# [YOUR GOAL]
Determine the number of lines in the data that include the word "QEALALLREFKRRLEKARSDDEFASALAEIFERIIQNEQLRRVYQRYRRRLERLYEAFERALRDGEDGEEYWIFAALFFDSLERYLRREEQ", and write only that number.

# [Excerpts from a dataset]
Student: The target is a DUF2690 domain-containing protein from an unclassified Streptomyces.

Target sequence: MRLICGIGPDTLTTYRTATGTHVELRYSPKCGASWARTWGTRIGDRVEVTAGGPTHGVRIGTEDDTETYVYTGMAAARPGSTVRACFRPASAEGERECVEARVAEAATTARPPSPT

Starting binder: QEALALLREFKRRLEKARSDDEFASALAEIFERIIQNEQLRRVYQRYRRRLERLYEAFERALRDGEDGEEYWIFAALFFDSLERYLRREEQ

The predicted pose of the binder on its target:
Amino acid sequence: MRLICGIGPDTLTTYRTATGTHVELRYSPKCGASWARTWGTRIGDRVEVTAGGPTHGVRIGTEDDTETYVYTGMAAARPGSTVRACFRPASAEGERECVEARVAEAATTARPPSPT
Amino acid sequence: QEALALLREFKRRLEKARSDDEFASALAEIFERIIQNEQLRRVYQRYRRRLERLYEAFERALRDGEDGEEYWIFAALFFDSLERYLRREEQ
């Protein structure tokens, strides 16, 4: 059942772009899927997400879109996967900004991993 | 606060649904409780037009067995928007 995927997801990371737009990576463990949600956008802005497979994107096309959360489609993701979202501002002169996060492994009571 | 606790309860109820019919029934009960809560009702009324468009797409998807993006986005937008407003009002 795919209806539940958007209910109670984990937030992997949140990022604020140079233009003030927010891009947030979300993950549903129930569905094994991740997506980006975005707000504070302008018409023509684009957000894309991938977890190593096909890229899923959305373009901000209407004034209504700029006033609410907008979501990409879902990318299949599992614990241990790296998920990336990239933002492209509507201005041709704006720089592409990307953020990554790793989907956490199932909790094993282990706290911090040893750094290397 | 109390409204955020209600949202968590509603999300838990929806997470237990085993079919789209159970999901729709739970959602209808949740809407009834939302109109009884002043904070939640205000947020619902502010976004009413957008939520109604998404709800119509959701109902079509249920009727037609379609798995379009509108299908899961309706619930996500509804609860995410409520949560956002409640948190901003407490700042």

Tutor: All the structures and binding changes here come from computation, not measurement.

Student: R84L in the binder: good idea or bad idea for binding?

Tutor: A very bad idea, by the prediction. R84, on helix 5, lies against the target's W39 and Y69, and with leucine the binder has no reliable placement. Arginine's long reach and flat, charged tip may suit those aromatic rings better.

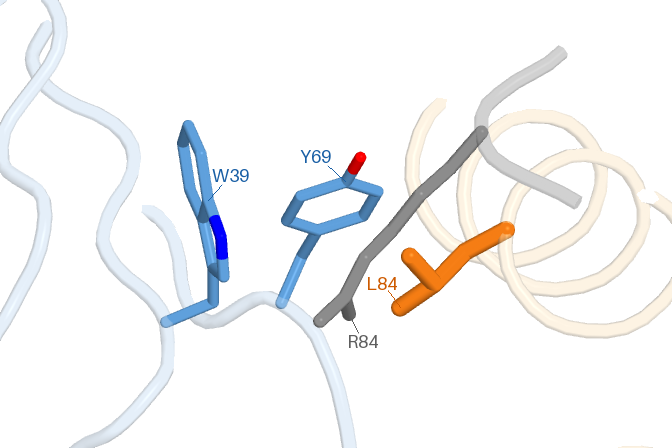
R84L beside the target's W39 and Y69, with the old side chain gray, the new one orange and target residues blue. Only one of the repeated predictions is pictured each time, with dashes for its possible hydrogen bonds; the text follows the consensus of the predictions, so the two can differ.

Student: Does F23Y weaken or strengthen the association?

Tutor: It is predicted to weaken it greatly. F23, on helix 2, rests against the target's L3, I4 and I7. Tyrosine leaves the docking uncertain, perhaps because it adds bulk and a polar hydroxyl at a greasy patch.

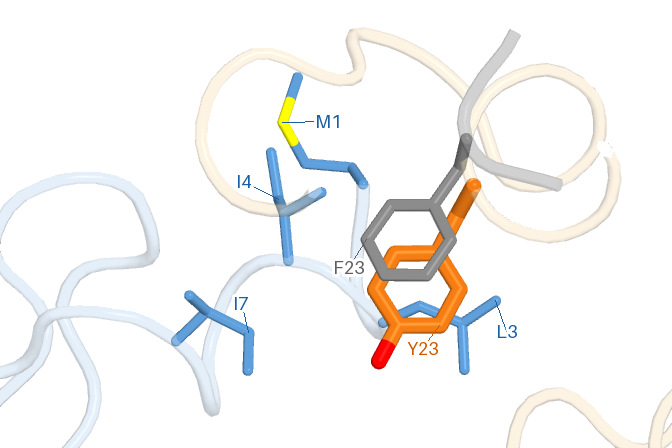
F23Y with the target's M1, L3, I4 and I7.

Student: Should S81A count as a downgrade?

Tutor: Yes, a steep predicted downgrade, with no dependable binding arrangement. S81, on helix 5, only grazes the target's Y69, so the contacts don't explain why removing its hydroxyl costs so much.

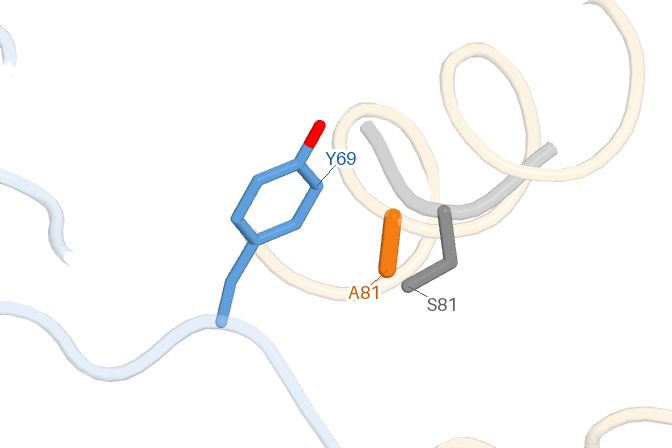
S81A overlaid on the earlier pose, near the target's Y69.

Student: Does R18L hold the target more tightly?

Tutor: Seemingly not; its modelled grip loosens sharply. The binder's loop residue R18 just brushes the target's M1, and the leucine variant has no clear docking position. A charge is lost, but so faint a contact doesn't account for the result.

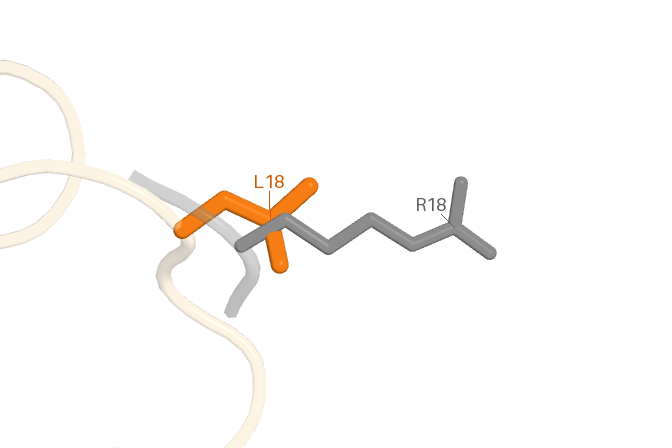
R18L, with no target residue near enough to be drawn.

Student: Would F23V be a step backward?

# [RESPONSE BOX]
2